= Beginning of Section =

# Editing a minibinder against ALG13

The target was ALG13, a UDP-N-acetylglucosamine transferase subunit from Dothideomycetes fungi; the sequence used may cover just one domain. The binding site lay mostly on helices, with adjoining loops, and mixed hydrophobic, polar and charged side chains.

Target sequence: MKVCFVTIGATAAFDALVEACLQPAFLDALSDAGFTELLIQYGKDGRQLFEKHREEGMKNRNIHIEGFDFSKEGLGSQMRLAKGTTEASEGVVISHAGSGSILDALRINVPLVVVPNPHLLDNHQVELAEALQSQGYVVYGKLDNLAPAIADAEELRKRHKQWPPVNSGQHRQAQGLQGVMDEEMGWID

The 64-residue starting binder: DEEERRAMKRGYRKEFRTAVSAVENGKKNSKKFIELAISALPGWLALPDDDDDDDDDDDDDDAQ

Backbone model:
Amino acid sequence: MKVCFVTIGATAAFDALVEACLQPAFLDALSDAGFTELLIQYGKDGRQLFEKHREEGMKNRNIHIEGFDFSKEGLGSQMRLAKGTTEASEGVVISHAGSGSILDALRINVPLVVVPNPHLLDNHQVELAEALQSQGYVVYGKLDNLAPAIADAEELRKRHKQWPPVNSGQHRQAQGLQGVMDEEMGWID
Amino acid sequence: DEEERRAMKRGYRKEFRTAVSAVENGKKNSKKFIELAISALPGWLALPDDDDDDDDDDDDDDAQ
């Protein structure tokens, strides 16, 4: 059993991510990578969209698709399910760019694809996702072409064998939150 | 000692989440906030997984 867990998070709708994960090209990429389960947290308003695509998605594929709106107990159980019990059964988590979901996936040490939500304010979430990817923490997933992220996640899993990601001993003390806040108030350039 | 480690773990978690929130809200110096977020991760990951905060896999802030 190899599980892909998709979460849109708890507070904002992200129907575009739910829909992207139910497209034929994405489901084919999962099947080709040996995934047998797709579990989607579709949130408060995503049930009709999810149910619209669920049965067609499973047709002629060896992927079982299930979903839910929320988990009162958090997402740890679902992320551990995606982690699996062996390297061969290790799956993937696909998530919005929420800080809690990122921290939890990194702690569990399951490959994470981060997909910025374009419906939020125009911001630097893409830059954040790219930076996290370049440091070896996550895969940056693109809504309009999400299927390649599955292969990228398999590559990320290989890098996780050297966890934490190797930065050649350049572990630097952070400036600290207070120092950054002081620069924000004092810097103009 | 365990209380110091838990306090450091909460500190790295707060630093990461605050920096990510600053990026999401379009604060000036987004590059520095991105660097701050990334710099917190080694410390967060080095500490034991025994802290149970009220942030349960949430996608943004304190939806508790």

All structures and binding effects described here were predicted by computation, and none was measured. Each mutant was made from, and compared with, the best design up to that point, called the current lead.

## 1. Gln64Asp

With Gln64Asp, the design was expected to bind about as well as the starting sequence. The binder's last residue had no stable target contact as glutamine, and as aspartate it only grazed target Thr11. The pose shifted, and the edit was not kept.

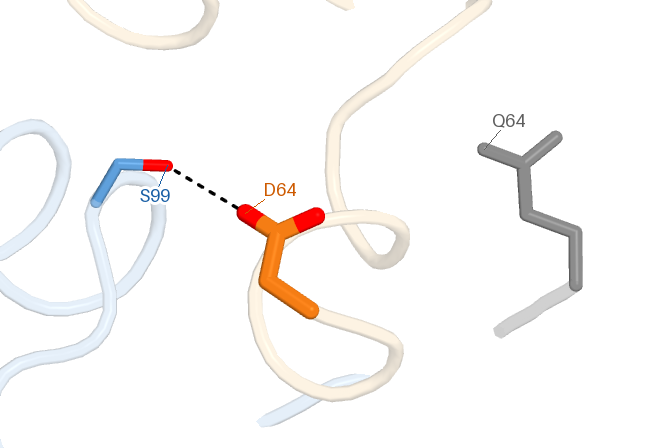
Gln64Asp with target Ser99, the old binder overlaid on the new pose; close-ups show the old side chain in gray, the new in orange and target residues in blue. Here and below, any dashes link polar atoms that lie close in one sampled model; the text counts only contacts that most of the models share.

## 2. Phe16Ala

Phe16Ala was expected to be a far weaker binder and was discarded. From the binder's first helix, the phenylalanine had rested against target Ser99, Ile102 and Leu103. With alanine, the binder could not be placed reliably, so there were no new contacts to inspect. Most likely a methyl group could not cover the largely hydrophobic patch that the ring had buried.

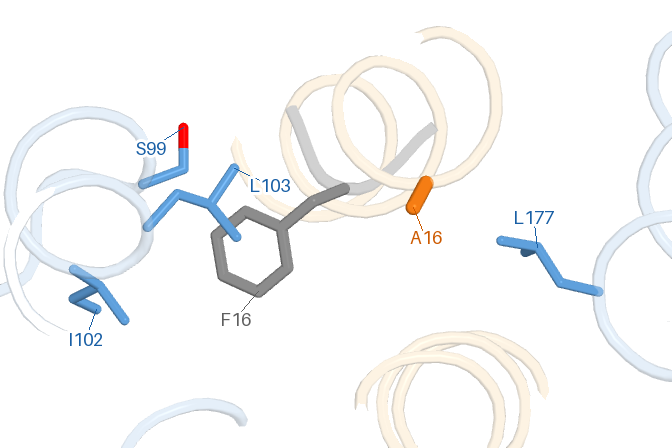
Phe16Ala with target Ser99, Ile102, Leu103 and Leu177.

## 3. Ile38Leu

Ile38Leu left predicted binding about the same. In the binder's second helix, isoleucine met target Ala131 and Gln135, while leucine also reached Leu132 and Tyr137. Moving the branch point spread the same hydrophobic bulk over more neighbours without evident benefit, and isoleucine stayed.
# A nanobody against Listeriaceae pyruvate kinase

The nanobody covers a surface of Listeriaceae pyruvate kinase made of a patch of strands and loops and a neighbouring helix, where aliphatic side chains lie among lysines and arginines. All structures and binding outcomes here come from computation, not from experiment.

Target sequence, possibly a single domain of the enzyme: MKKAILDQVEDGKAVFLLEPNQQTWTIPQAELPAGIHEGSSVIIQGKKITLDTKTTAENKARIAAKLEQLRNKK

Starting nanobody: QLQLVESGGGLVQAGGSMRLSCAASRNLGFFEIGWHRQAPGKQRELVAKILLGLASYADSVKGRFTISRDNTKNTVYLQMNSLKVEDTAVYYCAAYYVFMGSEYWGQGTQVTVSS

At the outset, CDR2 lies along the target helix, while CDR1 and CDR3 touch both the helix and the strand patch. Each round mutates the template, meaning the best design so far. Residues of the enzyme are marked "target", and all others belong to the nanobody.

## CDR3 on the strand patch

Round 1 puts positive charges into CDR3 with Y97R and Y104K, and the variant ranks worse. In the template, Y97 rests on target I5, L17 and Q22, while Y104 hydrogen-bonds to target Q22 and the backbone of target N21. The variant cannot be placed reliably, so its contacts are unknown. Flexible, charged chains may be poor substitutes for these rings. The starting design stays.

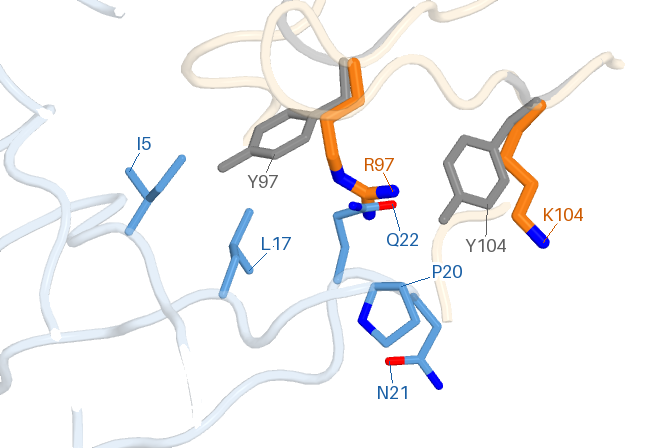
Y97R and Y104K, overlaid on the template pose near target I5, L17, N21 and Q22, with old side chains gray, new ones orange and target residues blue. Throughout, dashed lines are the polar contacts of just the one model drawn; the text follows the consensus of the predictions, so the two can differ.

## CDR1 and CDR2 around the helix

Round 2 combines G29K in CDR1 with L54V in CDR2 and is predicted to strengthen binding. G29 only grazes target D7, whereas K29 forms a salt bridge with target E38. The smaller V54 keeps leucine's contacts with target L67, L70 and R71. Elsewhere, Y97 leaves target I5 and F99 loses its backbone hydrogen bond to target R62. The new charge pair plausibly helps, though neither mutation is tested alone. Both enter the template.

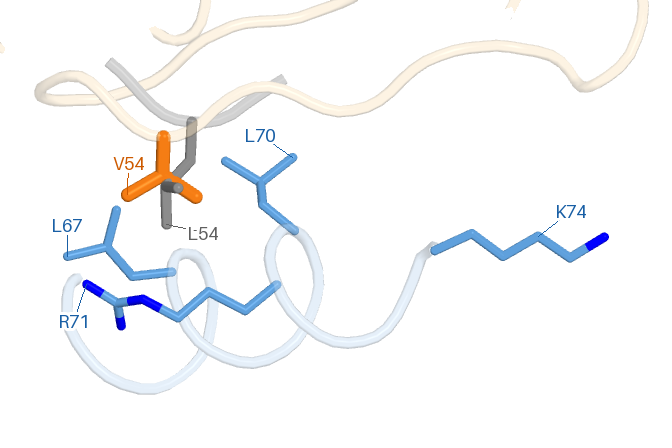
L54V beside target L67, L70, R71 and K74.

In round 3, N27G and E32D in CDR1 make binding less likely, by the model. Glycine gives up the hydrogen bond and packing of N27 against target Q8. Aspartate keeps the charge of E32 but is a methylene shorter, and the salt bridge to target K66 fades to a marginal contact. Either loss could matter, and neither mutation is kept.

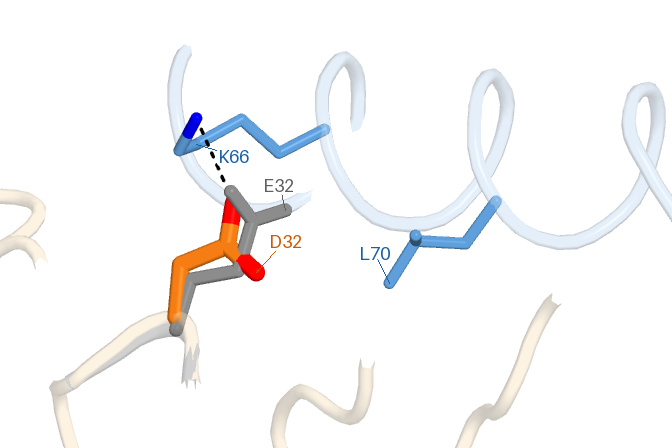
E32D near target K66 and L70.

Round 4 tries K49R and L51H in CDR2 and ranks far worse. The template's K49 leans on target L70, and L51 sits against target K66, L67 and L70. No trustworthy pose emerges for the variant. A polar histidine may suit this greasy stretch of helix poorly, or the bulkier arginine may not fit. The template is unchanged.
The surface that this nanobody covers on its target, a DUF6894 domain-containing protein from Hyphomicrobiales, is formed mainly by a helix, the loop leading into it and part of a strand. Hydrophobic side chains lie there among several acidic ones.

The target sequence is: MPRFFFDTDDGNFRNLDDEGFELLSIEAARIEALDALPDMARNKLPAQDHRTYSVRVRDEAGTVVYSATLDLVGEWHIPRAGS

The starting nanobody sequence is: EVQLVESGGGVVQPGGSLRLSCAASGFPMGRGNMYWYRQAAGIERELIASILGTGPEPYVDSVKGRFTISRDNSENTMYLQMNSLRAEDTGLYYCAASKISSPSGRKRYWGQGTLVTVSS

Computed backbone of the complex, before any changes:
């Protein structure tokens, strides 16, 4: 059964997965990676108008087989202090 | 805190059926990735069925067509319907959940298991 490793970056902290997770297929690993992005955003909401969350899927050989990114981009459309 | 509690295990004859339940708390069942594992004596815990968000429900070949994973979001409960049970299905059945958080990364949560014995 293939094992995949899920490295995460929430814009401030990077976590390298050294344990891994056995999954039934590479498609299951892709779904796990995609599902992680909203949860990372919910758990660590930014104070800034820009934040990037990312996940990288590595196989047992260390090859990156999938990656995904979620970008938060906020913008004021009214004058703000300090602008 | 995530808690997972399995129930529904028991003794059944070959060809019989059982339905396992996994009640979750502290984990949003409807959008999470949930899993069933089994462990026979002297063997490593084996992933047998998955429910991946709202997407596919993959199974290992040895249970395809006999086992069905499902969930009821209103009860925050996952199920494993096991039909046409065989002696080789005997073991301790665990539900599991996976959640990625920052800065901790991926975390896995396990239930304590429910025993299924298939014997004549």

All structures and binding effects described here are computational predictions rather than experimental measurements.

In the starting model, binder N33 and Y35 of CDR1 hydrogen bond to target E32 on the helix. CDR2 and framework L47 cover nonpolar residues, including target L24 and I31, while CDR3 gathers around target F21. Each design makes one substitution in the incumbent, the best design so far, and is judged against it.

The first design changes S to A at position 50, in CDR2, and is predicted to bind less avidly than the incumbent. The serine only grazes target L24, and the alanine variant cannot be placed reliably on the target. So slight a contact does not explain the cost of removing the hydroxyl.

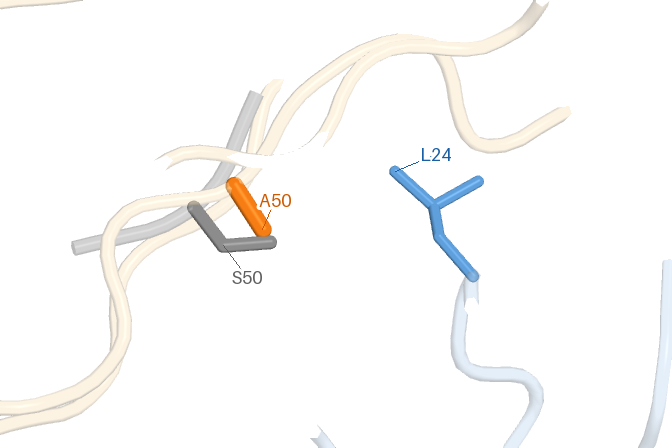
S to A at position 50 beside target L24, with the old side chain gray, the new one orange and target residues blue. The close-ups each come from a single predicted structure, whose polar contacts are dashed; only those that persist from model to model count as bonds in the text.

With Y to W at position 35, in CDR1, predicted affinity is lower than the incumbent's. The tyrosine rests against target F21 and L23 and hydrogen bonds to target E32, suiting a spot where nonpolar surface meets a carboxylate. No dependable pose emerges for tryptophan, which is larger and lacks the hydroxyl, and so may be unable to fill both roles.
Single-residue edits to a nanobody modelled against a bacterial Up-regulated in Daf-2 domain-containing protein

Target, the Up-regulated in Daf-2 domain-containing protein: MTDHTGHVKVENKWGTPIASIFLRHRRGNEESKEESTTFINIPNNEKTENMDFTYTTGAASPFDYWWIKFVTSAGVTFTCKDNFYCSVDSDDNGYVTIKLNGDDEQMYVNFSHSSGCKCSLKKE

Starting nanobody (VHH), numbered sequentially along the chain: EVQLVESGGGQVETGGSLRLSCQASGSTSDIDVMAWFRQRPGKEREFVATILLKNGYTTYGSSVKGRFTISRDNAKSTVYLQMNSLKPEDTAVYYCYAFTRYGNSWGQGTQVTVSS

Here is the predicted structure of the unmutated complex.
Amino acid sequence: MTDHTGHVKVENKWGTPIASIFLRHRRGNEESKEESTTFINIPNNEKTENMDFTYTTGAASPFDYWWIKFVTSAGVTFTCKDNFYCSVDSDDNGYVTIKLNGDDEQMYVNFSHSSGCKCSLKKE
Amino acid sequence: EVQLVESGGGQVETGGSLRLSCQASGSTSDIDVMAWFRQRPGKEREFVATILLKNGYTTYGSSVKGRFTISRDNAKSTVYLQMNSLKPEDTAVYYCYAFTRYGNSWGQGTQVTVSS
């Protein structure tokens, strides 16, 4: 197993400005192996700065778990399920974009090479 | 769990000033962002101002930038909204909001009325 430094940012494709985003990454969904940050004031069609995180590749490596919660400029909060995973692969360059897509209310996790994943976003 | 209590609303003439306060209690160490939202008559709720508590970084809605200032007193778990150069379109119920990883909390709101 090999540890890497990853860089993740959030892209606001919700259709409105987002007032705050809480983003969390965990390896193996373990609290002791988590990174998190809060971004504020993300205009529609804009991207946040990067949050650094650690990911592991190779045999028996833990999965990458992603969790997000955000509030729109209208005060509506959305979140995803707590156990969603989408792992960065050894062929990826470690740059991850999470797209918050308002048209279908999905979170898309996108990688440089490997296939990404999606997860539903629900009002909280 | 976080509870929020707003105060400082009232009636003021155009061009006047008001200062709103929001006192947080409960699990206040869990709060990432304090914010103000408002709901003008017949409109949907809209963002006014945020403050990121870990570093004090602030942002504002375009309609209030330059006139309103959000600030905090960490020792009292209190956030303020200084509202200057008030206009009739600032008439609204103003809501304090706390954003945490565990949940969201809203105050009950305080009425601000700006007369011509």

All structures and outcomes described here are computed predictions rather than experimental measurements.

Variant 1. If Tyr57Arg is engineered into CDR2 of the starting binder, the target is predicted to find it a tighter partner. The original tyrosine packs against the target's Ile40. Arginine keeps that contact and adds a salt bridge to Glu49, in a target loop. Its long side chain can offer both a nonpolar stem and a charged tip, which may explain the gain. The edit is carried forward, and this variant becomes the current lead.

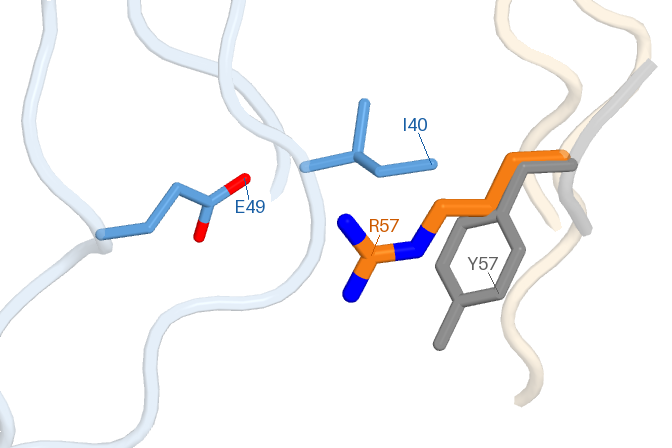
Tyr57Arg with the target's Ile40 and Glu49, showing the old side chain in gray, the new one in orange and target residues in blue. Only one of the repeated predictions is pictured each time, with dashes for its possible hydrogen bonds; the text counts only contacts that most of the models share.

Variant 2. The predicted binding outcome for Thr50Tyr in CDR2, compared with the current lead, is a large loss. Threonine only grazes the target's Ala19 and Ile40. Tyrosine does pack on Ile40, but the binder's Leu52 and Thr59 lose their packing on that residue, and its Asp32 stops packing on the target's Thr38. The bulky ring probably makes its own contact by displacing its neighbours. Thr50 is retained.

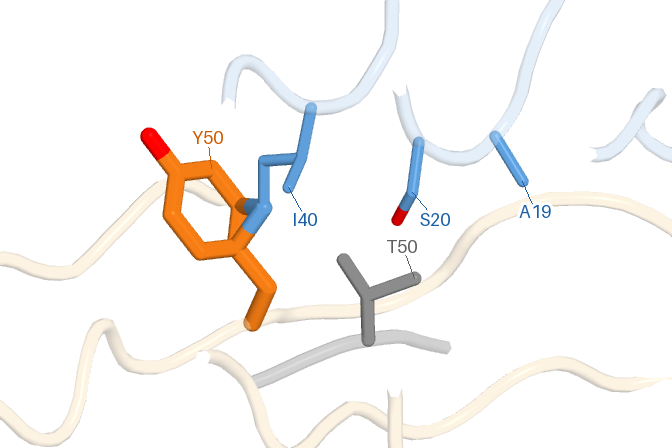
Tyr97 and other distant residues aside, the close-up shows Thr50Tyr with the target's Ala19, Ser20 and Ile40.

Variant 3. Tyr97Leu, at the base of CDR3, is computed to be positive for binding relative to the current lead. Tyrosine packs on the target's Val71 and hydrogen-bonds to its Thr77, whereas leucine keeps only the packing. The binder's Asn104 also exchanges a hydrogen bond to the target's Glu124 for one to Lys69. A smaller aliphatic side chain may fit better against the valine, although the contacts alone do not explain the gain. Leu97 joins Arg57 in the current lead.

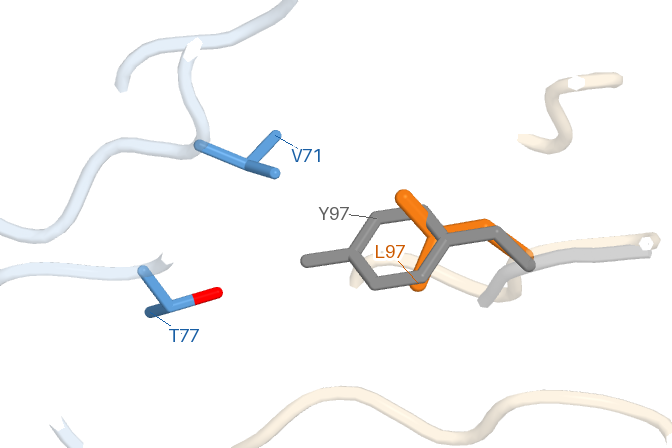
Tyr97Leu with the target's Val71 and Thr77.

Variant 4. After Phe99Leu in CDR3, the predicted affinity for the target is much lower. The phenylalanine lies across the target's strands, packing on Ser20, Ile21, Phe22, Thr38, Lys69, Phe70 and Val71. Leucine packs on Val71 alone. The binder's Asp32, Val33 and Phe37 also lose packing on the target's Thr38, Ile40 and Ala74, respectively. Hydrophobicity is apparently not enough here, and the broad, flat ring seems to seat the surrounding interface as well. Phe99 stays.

= End of Section =

*YOUR INSTRUCTIONS:* Your answer should be the lines of the records that hold the string "stays".

*REPLY:*
Round 1 puts positive charges into CDR3 with Y97R and Y104K, and the variant ranks worse. In the template, Y97 rests on target I5, L17 and Q22, while Y104 hydrogen-bonds to target Q22 and the backbone of target N21. The variant cannot be placed reliably, so its contacts are unknown. Flexible, charged chains may be poor substitutes for these rings. The starting design stays.
Variant 4. After Phe99Leu in CDR3, the predicted affinity for the target is much lower. The phenylalanine lies across the target's strands, packing on Ser20, Ile21, Phe22, Thr38, Lys69, Phe70 and Val71. Leucine packs on Val71 alone. The binder's Asp32, Val33 and Phe37 also lose packing on the target's Thr38, Ile40 and Ala74, respectively. Hydrophobicity is apparently not enough here, and the broad, flat ring seems to seat the surrounding interface as well. Phe99 stays.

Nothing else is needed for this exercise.